[Opening DATA FOR ANALYSIS section]

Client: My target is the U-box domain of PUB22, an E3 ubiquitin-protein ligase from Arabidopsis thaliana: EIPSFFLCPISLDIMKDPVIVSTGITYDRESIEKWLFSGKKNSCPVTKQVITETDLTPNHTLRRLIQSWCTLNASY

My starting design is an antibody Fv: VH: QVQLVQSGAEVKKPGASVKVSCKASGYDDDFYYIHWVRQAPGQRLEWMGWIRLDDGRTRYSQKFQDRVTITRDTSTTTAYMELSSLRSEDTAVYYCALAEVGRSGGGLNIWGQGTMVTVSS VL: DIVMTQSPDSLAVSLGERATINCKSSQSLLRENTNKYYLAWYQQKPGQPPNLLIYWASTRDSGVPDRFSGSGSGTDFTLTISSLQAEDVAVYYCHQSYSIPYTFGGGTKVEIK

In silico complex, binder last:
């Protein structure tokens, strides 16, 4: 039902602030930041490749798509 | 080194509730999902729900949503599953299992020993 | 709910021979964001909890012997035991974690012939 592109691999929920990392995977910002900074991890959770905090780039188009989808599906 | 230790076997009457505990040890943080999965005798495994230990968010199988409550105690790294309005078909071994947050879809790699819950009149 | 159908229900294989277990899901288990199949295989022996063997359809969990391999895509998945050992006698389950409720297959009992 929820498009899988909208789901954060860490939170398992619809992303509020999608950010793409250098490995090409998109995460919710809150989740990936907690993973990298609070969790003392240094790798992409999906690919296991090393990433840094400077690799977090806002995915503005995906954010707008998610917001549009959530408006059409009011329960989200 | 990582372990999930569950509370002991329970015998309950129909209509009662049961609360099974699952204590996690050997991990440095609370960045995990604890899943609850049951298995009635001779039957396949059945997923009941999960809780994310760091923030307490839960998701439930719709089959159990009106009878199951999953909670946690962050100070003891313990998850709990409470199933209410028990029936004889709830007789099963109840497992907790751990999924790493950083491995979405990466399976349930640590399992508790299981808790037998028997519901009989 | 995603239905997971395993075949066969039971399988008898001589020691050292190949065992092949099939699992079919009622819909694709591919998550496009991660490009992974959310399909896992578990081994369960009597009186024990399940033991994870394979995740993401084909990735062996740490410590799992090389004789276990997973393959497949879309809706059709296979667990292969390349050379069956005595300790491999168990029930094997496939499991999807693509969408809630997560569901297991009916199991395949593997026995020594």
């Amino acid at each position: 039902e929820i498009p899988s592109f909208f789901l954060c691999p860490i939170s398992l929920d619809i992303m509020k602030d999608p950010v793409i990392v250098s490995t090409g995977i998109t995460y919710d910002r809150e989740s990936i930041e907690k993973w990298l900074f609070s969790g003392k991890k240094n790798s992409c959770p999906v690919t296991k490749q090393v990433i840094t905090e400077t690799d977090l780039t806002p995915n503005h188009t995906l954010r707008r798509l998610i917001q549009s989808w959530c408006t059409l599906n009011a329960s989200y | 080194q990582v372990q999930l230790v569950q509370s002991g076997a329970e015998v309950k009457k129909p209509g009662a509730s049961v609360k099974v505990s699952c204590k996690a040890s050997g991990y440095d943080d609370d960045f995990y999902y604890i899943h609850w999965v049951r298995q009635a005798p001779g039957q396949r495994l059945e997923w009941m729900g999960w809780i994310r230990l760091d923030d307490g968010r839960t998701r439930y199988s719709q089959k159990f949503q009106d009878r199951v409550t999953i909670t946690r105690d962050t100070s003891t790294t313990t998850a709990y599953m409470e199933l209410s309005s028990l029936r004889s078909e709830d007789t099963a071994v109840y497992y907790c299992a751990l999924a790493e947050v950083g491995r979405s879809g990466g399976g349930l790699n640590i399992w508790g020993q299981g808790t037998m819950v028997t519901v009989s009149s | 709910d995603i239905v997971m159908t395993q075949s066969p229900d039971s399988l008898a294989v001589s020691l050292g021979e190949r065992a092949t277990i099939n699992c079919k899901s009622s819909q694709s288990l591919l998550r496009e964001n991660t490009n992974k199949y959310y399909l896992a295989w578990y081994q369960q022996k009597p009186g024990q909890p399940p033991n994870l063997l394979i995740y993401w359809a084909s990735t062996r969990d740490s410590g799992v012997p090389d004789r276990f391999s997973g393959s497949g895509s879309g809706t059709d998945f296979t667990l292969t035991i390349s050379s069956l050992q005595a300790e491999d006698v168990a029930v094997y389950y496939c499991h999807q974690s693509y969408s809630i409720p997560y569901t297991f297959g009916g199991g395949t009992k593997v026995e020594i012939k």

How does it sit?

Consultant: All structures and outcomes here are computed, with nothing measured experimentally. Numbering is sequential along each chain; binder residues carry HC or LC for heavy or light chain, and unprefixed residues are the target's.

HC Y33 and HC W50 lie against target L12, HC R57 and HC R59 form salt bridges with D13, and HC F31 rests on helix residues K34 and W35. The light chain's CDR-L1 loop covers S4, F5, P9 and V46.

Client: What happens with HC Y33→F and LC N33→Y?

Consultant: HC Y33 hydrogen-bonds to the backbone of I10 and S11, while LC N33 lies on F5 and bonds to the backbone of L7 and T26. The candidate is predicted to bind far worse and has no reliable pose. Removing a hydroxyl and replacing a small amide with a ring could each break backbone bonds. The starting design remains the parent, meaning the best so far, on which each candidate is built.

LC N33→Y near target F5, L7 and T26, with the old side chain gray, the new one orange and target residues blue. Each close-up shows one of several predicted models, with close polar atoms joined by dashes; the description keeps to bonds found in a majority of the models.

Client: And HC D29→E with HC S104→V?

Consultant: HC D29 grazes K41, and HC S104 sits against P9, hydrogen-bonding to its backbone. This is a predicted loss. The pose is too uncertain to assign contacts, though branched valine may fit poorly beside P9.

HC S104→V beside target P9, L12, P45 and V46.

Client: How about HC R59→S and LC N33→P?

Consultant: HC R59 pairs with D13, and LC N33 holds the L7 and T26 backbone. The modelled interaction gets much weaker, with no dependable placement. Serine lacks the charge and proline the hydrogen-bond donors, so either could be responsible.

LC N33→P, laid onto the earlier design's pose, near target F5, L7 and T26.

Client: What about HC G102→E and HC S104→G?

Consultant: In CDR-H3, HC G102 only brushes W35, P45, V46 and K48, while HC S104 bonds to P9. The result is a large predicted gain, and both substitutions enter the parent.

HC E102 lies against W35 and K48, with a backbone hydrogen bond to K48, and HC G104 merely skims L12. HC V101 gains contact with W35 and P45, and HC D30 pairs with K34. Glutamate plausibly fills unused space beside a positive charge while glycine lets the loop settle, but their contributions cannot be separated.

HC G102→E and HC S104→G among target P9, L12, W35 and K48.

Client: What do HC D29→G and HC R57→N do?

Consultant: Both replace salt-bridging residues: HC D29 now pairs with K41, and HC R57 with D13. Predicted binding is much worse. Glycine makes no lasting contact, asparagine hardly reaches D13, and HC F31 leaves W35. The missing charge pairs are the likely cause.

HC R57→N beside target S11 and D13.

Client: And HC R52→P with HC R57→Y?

[Closing DATA FOR ANALYSIS section]
[Opening DATA FOR ANALYSIS section]

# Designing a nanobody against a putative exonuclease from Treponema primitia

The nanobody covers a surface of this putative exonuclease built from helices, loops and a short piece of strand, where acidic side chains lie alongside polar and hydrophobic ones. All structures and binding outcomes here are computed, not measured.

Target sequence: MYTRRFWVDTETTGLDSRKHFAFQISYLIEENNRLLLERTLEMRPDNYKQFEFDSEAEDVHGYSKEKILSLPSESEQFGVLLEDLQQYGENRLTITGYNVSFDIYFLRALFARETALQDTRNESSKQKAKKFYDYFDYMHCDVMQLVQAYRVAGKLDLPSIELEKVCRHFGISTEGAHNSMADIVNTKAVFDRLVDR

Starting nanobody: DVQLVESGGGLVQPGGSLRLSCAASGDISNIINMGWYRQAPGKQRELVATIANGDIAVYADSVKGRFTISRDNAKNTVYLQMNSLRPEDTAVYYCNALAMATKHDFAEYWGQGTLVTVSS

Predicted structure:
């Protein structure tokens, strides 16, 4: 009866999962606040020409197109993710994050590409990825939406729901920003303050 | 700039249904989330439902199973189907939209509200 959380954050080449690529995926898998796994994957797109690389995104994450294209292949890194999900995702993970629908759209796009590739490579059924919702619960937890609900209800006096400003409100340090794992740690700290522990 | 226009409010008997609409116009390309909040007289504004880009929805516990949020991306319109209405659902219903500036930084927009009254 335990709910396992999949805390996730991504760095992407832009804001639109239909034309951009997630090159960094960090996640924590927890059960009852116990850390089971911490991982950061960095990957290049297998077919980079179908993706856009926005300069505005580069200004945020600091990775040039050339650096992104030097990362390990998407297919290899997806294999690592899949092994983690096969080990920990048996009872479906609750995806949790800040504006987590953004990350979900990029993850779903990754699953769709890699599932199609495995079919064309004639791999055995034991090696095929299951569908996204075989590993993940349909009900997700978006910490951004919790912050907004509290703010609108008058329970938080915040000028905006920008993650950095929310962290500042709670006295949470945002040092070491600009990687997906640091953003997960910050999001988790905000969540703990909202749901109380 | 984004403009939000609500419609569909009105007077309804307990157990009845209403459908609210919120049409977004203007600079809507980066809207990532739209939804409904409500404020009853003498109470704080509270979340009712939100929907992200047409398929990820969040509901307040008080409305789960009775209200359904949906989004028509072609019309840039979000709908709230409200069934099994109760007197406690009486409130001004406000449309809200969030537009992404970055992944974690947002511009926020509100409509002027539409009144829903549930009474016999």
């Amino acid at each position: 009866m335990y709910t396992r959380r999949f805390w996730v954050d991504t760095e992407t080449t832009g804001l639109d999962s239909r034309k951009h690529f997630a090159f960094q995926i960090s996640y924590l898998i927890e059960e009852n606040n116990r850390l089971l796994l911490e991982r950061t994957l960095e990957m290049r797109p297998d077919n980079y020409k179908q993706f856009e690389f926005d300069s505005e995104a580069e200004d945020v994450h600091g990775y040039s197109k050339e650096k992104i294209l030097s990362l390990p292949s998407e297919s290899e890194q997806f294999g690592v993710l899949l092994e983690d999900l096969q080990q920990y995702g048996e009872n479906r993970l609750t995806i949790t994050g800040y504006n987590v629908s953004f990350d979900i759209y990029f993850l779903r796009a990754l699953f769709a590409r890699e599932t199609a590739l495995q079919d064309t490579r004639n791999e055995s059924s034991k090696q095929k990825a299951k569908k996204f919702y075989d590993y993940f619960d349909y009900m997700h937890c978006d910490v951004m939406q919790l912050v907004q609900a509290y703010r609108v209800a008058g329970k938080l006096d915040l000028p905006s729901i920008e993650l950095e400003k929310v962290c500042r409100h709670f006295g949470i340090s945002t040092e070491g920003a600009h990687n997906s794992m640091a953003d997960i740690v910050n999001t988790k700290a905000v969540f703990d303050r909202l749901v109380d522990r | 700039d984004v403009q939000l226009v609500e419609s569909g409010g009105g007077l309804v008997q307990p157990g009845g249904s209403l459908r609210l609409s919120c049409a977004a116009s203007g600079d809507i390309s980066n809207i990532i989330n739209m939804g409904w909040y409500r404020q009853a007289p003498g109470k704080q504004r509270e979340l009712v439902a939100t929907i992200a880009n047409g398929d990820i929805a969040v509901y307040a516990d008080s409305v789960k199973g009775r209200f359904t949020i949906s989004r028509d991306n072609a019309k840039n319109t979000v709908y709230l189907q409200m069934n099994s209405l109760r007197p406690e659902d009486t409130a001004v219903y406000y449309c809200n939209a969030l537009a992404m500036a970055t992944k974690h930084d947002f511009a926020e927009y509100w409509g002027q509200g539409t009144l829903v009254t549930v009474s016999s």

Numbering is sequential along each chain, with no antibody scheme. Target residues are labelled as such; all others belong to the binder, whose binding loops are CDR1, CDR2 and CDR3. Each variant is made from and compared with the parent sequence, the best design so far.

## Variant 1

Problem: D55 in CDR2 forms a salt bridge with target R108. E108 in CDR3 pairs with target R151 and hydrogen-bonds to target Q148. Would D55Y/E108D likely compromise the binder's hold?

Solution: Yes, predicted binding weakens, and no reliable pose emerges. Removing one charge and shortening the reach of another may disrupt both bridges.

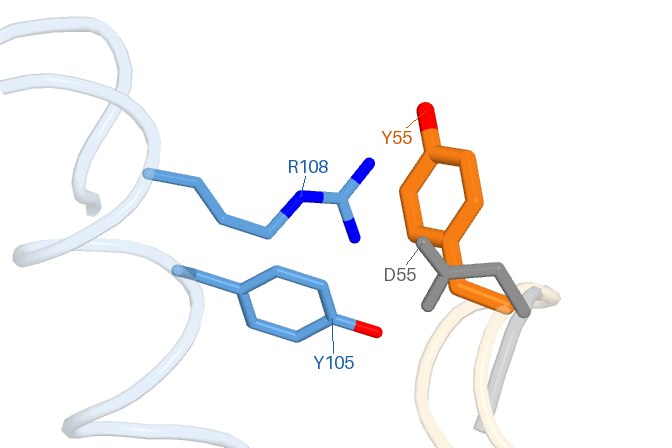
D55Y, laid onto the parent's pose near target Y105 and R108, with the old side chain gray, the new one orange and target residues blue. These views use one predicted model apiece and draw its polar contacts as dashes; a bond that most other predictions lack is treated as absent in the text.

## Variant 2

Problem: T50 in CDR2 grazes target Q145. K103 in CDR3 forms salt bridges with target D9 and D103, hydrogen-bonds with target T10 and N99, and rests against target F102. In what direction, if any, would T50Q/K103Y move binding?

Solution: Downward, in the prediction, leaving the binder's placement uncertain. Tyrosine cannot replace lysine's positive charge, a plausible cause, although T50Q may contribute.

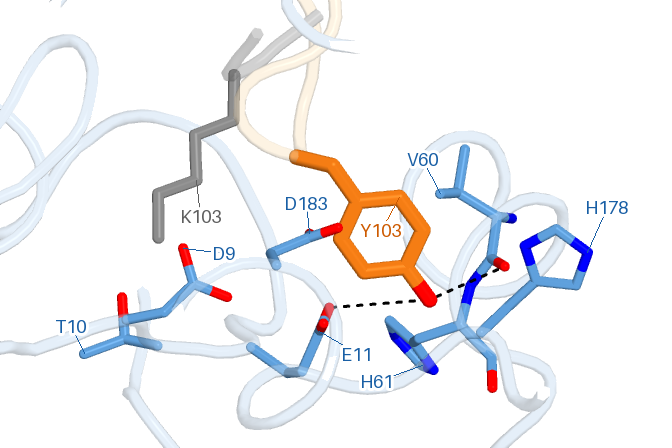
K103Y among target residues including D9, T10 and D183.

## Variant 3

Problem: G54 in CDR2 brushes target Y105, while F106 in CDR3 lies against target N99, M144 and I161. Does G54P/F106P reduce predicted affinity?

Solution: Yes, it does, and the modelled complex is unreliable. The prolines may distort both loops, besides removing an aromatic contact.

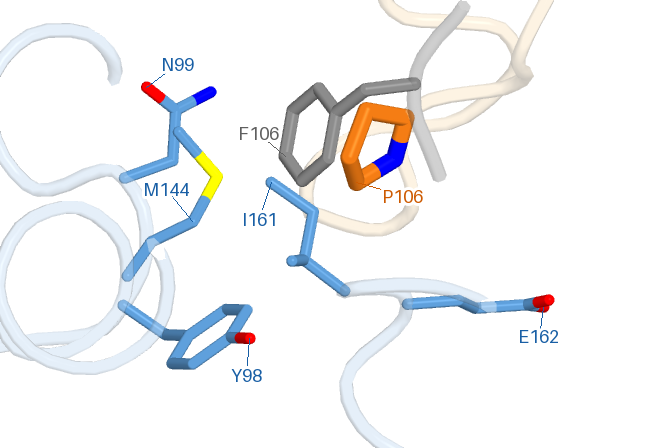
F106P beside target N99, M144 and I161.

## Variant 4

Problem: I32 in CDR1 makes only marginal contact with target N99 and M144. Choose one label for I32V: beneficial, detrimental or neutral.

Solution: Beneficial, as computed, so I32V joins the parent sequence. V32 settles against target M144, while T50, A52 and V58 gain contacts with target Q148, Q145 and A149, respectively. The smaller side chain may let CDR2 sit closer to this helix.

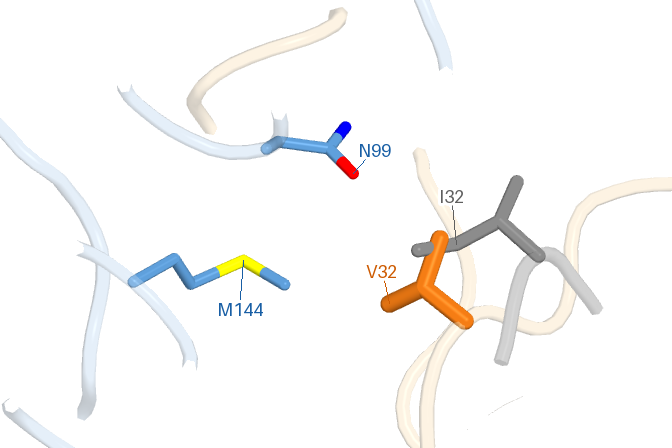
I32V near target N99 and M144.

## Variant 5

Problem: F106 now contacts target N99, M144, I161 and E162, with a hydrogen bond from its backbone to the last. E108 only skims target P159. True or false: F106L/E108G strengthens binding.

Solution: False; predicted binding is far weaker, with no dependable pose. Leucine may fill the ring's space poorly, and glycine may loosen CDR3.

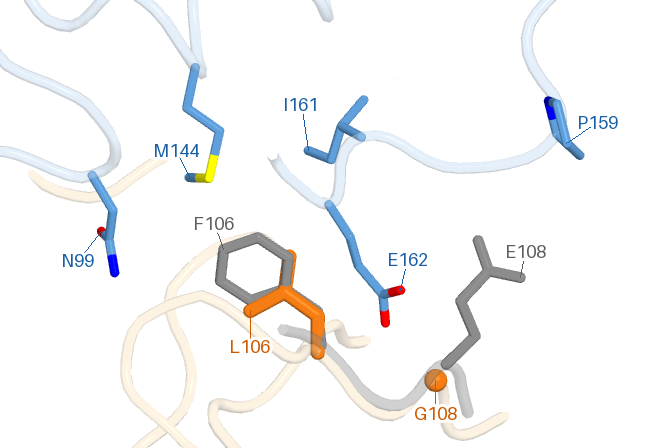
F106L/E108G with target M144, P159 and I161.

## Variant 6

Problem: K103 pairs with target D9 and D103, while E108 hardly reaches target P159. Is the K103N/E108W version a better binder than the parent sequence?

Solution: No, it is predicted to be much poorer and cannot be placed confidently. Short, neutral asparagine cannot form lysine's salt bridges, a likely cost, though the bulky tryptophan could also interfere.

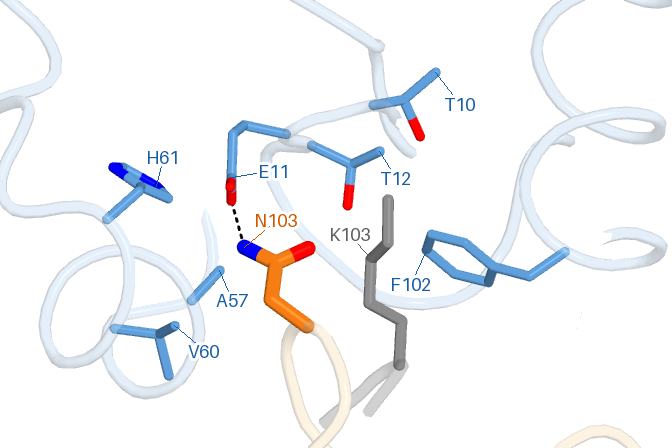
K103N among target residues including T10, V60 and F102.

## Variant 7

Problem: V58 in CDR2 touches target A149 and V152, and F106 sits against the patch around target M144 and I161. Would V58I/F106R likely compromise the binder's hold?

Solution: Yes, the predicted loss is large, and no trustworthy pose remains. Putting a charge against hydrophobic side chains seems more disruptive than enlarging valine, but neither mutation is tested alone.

[Closing DATA FOR ANALYSIS section]

▶ **ASSIGNMENT**: For the material above, the answer must be only the number of lines holding the word "structures".

▶ **RESPONSE BELOW**: 2